Stored records
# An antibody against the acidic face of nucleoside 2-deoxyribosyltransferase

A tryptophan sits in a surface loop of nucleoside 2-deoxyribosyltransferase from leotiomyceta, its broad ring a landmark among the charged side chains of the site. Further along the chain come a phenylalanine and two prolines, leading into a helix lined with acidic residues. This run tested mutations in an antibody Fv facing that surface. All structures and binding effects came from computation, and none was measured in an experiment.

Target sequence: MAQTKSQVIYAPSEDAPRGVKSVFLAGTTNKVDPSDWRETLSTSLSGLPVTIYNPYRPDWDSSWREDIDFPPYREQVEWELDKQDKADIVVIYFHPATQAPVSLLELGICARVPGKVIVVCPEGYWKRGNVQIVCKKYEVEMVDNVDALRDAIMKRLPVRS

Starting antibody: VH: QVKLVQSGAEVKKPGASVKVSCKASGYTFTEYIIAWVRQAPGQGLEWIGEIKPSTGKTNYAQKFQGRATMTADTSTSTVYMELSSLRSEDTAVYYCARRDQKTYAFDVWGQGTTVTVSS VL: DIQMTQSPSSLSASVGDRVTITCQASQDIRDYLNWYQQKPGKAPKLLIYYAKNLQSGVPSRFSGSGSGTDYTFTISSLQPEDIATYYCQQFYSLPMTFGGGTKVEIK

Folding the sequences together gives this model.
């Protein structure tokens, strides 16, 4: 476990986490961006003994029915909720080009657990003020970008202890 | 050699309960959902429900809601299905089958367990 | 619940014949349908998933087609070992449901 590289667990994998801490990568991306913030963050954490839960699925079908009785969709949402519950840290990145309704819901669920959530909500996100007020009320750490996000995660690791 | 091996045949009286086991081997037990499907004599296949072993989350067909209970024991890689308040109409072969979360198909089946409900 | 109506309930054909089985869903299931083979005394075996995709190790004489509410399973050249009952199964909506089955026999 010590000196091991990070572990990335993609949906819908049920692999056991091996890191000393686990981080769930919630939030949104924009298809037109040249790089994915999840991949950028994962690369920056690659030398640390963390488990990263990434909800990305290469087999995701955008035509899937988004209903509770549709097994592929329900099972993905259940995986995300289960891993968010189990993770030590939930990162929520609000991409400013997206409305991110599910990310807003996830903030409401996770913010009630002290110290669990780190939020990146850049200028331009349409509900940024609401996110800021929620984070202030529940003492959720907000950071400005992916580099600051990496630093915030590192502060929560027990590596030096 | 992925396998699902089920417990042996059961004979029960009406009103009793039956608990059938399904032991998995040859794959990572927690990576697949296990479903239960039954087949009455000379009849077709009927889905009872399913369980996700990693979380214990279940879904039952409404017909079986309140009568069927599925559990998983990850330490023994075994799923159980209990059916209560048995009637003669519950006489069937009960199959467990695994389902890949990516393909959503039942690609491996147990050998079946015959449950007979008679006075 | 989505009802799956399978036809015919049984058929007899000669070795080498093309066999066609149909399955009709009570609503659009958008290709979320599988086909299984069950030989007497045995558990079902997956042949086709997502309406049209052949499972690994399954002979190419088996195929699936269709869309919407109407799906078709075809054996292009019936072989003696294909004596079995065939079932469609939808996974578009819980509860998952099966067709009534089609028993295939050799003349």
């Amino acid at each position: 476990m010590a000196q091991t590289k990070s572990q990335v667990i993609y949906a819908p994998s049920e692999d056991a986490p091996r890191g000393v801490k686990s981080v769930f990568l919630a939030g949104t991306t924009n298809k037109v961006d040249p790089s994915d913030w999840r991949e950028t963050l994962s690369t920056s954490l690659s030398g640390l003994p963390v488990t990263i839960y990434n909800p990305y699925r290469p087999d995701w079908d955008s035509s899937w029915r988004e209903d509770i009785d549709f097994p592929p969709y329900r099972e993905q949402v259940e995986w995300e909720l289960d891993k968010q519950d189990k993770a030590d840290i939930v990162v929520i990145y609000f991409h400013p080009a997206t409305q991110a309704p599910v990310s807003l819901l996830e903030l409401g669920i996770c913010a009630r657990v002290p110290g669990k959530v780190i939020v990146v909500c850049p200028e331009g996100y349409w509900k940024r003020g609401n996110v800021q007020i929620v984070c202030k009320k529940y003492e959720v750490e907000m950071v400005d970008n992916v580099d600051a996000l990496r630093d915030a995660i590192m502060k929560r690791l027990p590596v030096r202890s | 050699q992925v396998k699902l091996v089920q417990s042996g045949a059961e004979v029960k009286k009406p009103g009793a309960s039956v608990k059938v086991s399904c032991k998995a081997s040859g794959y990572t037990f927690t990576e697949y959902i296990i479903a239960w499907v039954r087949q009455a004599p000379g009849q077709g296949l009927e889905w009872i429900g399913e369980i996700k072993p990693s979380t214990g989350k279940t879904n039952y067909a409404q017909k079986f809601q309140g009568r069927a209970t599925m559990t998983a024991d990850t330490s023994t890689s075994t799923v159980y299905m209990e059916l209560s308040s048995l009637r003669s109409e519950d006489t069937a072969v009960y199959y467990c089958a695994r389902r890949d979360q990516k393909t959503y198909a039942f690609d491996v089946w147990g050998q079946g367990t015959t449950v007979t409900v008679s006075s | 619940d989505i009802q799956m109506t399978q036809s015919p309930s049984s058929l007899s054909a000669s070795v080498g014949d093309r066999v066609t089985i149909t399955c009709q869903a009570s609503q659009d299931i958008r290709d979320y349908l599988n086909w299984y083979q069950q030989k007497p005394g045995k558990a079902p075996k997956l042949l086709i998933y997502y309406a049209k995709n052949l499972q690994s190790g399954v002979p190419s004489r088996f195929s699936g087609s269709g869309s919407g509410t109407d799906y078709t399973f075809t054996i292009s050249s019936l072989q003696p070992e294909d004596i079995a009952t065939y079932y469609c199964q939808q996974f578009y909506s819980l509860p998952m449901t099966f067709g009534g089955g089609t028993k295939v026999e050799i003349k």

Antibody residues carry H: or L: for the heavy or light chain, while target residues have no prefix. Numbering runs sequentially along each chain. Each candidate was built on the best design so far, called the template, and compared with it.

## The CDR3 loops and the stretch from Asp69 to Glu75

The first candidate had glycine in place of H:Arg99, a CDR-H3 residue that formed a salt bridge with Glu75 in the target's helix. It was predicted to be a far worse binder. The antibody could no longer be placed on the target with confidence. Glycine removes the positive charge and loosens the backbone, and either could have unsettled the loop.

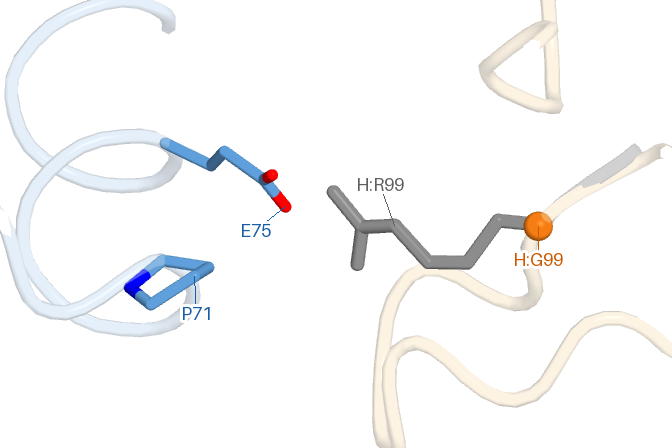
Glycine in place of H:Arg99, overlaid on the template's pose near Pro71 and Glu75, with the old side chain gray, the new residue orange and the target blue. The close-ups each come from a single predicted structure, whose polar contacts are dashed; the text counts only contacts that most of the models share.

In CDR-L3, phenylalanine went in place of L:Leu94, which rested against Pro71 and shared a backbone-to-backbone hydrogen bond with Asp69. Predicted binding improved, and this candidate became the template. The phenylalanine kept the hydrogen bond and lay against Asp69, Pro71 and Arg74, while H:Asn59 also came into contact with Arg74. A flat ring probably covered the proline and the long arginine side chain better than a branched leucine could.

- **Exercise goal**:
Which lines above hold the string "nucleoside"? Please copy all of them.

- **Task response**:
# An antibody against the acidic face of nucleoside 2-deoxyribosyltransferase
A tryptophan sits in a surface loop of nucleoside 2-deoxyribosyltransferase from leotiomyceta, its broad ring a landmark among the charged side chains of the site. Further along the chain come a phenylalanine and two prolines, leading into a helix lined with acidic residues. This run tested mutations in an antibody Fv facing that surface. All structures and binding effects came from computation, and none was measured in an experiment.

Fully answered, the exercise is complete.